Her hands offered no evidence of this, however. "Well, we must try to make things easier for you, Anna. Now let us talk it over."
"I'll wash my hands first and tidy up a bit," and she went into the adjoining room, where I heard her moving some furniture into place.
This gave an opportunity of scrutinizing the mean little sitting-room, and one fact was instantly apparent. There was not a single thing to suggest that a child had even set foot in it. On the floor close to the shabby sofa was a partly open leather bag; much too good and expensive to be in keeping with the rest, and a glance into it revealed a number of dressing-table fitments, also much better than a struggling working woman would be at all likely to own.
She had forgotten this in her confusion at my arrival and presently came out to fetch it, still in the untidy slovenly dress. "I won't be a minute, now," she said.
But several minutes passed before she returned, wearing now a well-fitting coat and skirt and cosmeticed much as she had been when we had met first.
"I try to keep my head above water, you see," she said, to account for her good clothes, no doubt.
I smiled approval and got to business. "First let me ask you whether you are absolutely certain I am the man you think."

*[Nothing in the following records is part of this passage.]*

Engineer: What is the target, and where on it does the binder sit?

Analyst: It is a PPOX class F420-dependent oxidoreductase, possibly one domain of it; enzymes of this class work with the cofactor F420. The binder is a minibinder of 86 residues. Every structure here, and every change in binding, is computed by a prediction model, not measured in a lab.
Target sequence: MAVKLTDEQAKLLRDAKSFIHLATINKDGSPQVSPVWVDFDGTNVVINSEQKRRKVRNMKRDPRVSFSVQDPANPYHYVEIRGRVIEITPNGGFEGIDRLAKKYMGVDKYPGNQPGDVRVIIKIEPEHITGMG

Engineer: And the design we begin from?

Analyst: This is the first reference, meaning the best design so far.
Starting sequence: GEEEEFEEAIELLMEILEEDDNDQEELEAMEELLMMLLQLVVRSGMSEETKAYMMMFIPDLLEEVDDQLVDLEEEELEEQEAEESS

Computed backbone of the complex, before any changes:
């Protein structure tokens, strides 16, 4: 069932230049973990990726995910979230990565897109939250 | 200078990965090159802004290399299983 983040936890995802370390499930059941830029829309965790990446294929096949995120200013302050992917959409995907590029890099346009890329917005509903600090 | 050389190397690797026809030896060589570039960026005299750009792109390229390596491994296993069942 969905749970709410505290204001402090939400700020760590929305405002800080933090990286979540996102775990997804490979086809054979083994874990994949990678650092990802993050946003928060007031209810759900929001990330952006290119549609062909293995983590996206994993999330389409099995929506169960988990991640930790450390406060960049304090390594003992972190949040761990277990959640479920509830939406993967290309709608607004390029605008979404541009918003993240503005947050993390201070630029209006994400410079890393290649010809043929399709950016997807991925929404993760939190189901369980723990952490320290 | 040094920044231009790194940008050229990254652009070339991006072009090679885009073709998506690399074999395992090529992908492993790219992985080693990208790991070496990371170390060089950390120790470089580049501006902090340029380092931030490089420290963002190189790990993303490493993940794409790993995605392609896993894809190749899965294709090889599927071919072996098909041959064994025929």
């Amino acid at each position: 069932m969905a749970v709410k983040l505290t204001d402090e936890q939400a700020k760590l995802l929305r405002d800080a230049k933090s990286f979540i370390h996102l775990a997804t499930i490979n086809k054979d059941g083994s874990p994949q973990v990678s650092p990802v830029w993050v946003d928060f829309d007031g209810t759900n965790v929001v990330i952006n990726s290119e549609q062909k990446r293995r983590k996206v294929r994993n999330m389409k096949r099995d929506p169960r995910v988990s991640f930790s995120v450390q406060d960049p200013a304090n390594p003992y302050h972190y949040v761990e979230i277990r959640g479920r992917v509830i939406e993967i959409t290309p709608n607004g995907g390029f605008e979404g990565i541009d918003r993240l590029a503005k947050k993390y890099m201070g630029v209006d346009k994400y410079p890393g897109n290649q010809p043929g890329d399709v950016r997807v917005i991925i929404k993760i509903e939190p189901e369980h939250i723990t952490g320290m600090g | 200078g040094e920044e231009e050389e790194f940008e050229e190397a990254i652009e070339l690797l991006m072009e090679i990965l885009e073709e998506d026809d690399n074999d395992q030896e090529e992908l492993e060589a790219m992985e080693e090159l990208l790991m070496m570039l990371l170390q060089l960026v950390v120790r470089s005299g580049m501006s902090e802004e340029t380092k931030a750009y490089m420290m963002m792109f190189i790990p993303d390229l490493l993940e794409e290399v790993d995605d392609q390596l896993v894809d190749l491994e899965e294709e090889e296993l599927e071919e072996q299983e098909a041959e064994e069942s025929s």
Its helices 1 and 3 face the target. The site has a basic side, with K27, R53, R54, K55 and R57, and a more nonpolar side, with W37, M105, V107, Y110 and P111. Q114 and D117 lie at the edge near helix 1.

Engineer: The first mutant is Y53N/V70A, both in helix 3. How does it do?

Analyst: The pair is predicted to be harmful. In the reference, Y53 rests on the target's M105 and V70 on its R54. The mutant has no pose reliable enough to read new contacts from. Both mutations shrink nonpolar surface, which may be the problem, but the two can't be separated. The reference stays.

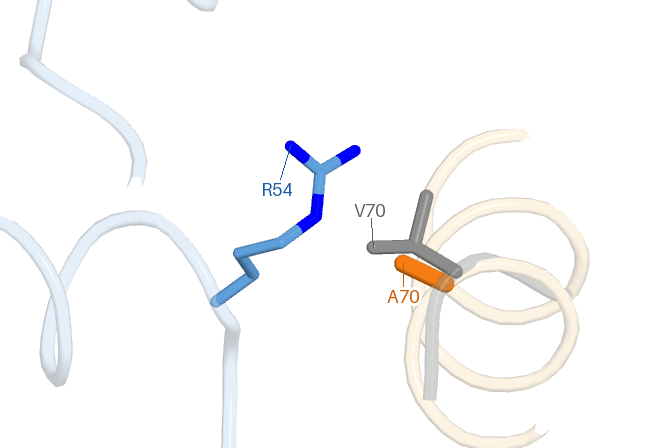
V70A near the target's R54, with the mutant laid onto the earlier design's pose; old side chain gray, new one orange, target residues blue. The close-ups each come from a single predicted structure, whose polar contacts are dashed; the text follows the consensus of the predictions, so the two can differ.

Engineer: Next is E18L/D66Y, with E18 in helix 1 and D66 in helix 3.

"Do you think I should have made that fuss to-day if I wasn't? Why do you ask such a question?"
"Because I don't remember anything whatever of it, and to me you are an absolute stranger. Just tell me everything about it."
Her story was in its essence that which von Erstein had told me, repeated as if she had got it up much as she would have studied her part in a play. She was not very perfect in it, and there were just those verbal slips and trips which one may hear in a badly rehearsed play on the first night of production. Moreover, apart from her lines she was hopelessly muddled and had either been very badly coached about details or her memory was little better than my assumed one.